90% того, что я делаю, не попадает, к сожалению, на территорию нашей страны. Наши критики обсуждают только 10% моей активности, а может быть, даже меньше, потому что основная сфера моей деятельности находится совершенно в другой области. «Поп-механика» это для меня сейчас какая-то очень незначительная часть деятельности, для меня уже далеко не самая важная. У меня такое количество проектов, и они настолько отличаются друг от друга, что судить обо мне по одному из сорока, предположим, проектов, как это делают критики, — довольно неадекватное мнение.
Наша пресса деградировала. Поэтому когда мы придем к власти, почти все газеты будут закрыты, а критики будут уволены как просто некомпетентные, их место — убирать картошку. Сейчас очень хороший прецедент был, что наконец-то стали заводить уголовные дела против журналистов. Потому что журналисты вознесены сейчас на такую высоту, которой они не заслуживают. Газеты должны писать о том, что происходит сегодня, — это их основная задача, — а не заниматься критическими разборами, псевдоискусствоведческими и псевдокультурологическими.

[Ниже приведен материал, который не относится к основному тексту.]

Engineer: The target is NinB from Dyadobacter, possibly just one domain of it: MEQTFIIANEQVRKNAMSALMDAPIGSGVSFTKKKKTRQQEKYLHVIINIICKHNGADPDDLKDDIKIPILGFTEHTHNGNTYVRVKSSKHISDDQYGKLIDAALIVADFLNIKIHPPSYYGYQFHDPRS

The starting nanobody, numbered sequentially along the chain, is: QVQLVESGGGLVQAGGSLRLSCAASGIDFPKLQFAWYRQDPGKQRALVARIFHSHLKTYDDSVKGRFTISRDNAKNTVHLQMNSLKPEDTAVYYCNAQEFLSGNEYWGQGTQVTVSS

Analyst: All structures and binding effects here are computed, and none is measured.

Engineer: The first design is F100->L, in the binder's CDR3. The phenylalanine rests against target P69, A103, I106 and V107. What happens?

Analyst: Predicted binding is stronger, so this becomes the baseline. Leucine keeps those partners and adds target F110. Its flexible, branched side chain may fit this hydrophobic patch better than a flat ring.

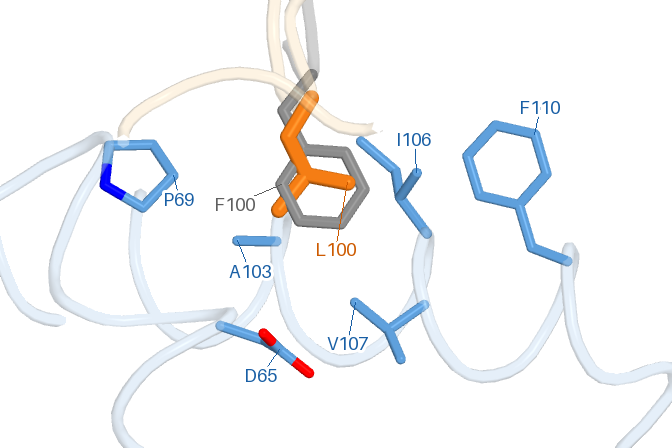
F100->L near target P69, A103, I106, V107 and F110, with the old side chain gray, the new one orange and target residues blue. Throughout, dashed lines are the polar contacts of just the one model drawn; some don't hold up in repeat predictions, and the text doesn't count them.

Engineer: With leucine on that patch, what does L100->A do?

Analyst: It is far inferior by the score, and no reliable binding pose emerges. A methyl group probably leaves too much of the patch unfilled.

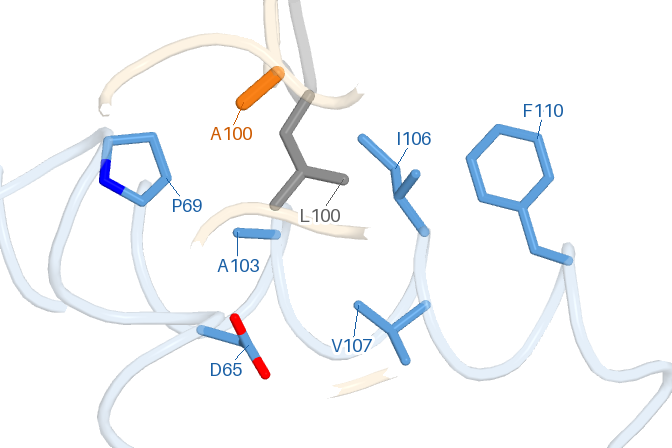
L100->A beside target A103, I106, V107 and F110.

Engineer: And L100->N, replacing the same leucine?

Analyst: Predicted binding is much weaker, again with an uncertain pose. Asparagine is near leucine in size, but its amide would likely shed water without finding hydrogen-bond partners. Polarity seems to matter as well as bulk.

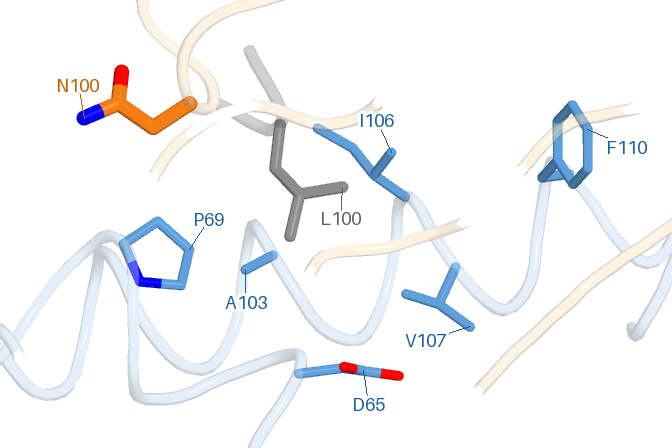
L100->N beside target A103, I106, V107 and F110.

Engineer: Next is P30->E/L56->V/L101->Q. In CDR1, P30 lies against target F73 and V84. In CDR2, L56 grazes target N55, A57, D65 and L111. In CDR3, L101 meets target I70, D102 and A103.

Свежесть для меня в последние годы была важнейшим критерием оценки вообще всего. Сейчас не только свежесть, конечно. Но свежесть очень важна, особенно для новой музыки.
НЕКОТОРЫЕ ФУНКЦИИ
СВОИХ ОРГАНОВ
Я ПОМЕНЯЛ МЕСТАМИ
Пригова я очень люблю, замечательнейший человек, чрезвычайно талантливый. С ним мы давно очень знакомы, и даже были какие-то совместные выступления, очень давно, в начале восьмидесятых. Года полтора назад мы чисто случайно встретились в Нью-Йорке, у нас там было выступление на Международном поэтическом конгрессе, всем очень понравилось. Потом я Дмитрия Александровича пригласил в спектакль «Колобок», который я поставил в театре Балтийский Дом, потом было несколько небольших выступлений в «Поп-механике». Блестящий поэт. Грубо говоря, своеобразный, если можно так говорить, но тем не менее явно сильный талант. А для меня такие простые слова, как талант, значат очень много.
Физические изменения присутствуют. Я научился контролировать некоторые процессы, которыми раньше не удавалось управлять, потому что они как бы ускользали. Я научился перемещать функциональность органов. Я об этом уже несколько раз говорил, все воспринимают это как шутки. Я никогда не шучу. Всё, что я говорю, это чистая правда. Даже вот эта идиотская программа «Ленин — гриб», которая получила большой резонанс, там всё чистая правда. Это как раз тот синтез рационального и иррационального, который на мой взгляд должен быть. Там, — по большому счету, на уровне глубинном, не на уровне каких-то мелких деталей, — все чистая правда — по поводу грибного сознания и так далее. Сейчас книга Маккены продается, недавно вышла. Там все подробно описано человеком, который профессионально этим занимался на протяжении многих лет.
Некоторые функции своих органов я поменял местами. Например, это касается мозга и сердца. Процесс мышления осуществляется другим органом, процесс желудка осуществляется частично желудком, частично другим органами.
Как стать новым человеком? В первую очередь нужно думать. Думать, думать и думать.